Pierwsze ognisko choroby wykryto na terenie miejskiej szkoły podstawowej w Pruszkowie.
- Dyrekcja szkoły poinformowała wszystkich rodziców za pomocą dziennika elektronicznego, że tego typu sytuacja miała miejsce. Przeprowadziliśmy kompleksową dezynfekcję szkoły, polegającą nie tylko na przewietrzeniu pomieszczeń, ale również dezynfekcji ławek, krzesełek, stołów. Ponadto wszystkich elementów, które dzieci dotykają, czyli poręczy, klamek, sanitariatów. Dezynfekcję będziemy prowadzić dalej, przez 14 dni – mówi Michał Landowski, wiceprezydent Pruszkowa
Chora była cała sześcioosobowa rodzina.
- Na sześć osób niezaszczepione są dwie najmłodsze córki, te które zachorowały jako pierwsze. Są niezaszczepione tylko i wyłącznie z powodów losowych. Jeżeli lekarz nie dopuści do szczepienia dziecka z katarem to nie dopuści też jego rodzeństwa, które kataru nie ma, ale prawdopodobnie będzie go mieć. Tak się złożyło, że te szczepienia odwlekły się w czasie – twierdzi matka.
Członkowie rodziny w różny sposób przechodzili chorobę.
- Dziewczyny strasznie źle się czuły, bo miały gorączkę przez półtora tygodnia. Przelewały się przez ręce, dusiły się, bo zapalenie spojówek było straszne. Kaszel też był okrutny, bo podnosiło je z łóżka do pionu. Zbierało im się na wymioty. Mocno się męczyły. A reszta przeszła to jak zwykłe przeziębienie. Mnie najbardziej wypryszczyło z całej szczepionej części. Jedna z córek, która miała szczepioną tylko jedną dawkę nie zachorowała w ogóle, nawet stanu podgorączkowego nie miała – mówi.
Nagłośnienie sprawy spowodowało, że rodzice pytają o szczepionki w przychodniach.

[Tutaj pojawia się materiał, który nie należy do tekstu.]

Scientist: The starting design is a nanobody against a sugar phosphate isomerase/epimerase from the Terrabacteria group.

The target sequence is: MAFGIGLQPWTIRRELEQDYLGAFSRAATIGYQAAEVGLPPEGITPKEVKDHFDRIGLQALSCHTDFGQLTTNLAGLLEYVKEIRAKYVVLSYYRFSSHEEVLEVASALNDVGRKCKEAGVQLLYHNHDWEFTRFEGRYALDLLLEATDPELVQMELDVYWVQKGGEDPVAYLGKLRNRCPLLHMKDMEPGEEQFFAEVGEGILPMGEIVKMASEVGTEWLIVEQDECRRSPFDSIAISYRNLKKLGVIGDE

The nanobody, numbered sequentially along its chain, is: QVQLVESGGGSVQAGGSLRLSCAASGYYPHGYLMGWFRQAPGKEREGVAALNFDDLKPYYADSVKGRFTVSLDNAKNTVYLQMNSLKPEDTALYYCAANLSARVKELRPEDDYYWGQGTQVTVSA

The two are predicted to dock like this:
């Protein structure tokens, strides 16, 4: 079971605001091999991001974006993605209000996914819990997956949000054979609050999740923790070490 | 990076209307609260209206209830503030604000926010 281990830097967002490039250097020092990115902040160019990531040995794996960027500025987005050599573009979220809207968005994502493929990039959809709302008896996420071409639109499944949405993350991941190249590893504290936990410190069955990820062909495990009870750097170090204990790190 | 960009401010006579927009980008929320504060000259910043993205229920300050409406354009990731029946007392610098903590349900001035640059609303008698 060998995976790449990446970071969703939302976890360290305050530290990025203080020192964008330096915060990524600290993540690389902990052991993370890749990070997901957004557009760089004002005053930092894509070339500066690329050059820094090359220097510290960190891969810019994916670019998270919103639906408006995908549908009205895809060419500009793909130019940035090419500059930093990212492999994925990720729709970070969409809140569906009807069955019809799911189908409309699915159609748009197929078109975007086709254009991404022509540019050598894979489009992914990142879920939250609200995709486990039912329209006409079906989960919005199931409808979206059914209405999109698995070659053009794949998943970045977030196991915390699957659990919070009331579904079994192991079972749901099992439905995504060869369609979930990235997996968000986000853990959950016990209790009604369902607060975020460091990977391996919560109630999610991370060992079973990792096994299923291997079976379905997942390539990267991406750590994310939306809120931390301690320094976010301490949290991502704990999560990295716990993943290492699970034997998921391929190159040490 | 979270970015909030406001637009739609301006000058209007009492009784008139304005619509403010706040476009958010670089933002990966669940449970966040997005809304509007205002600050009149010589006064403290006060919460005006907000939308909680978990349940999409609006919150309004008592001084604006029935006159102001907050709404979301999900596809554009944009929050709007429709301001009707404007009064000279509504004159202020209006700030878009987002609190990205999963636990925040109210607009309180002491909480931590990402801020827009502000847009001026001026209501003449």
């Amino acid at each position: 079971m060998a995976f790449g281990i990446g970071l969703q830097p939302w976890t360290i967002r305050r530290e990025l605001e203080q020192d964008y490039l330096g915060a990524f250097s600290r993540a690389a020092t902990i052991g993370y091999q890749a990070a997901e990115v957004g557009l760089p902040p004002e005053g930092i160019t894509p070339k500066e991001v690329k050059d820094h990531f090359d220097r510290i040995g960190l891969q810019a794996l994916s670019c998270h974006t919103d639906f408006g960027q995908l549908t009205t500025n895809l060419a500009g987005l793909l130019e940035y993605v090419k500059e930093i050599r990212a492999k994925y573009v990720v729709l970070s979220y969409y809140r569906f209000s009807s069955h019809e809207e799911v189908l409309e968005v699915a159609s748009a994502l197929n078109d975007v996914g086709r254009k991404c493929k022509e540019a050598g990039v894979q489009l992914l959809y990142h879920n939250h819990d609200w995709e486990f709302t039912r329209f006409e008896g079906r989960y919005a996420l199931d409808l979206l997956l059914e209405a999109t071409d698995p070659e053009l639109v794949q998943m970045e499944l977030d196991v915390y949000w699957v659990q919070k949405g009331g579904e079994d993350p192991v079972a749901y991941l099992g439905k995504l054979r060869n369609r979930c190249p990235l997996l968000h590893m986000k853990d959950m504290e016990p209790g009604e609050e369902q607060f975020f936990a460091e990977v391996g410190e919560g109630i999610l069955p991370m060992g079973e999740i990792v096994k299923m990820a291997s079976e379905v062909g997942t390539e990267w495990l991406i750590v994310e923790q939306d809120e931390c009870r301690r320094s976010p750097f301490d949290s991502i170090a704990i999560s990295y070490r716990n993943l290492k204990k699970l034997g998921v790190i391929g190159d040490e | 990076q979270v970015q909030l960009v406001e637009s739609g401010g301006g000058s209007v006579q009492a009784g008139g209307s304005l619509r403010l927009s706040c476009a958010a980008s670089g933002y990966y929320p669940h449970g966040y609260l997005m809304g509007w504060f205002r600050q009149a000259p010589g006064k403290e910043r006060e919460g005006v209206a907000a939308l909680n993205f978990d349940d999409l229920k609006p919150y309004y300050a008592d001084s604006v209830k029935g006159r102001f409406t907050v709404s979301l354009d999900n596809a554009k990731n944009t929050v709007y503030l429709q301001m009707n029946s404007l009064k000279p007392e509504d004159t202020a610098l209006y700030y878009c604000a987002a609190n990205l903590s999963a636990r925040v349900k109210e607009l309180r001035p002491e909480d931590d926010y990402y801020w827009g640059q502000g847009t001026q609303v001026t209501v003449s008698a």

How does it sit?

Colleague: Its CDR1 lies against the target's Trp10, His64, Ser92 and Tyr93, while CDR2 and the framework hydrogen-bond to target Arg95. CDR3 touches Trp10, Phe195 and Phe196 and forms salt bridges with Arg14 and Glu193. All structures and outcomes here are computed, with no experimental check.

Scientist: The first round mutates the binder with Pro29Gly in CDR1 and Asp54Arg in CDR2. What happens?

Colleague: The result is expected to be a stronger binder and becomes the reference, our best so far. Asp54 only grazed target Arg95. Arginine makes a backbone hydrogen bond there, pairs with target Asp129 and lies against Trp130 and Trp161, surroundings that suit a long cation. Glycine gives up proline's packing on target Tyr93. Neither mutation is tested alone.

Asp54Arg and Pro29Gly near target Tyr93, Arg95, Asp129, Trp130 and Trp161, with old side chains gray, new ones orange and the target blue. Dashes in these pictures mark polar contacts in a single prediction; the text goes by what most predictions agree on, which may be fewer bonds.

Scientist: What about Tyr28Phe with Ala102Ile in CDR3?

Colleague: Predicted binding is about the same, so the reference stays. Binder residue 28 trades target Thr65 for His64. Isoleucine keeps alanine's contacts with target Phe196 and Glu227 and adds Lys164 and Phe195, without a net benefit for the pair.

- Wiemy o tym, że zagrożenie budzi lęk. Nie możemy doprowadzić do tego, żebyśmy mieli w społeczeństwo nieszczepione, chorujące z bardzo ciężkimi powikłaniami. Jeżeli zaczną występować przypadki śmiertelne to cofniemy się o 100-200 lat – uważa Agata Wolska, dyrektor Powiatowej Stacji Sanitarno-Epidemiologicznej w Pruszkowie.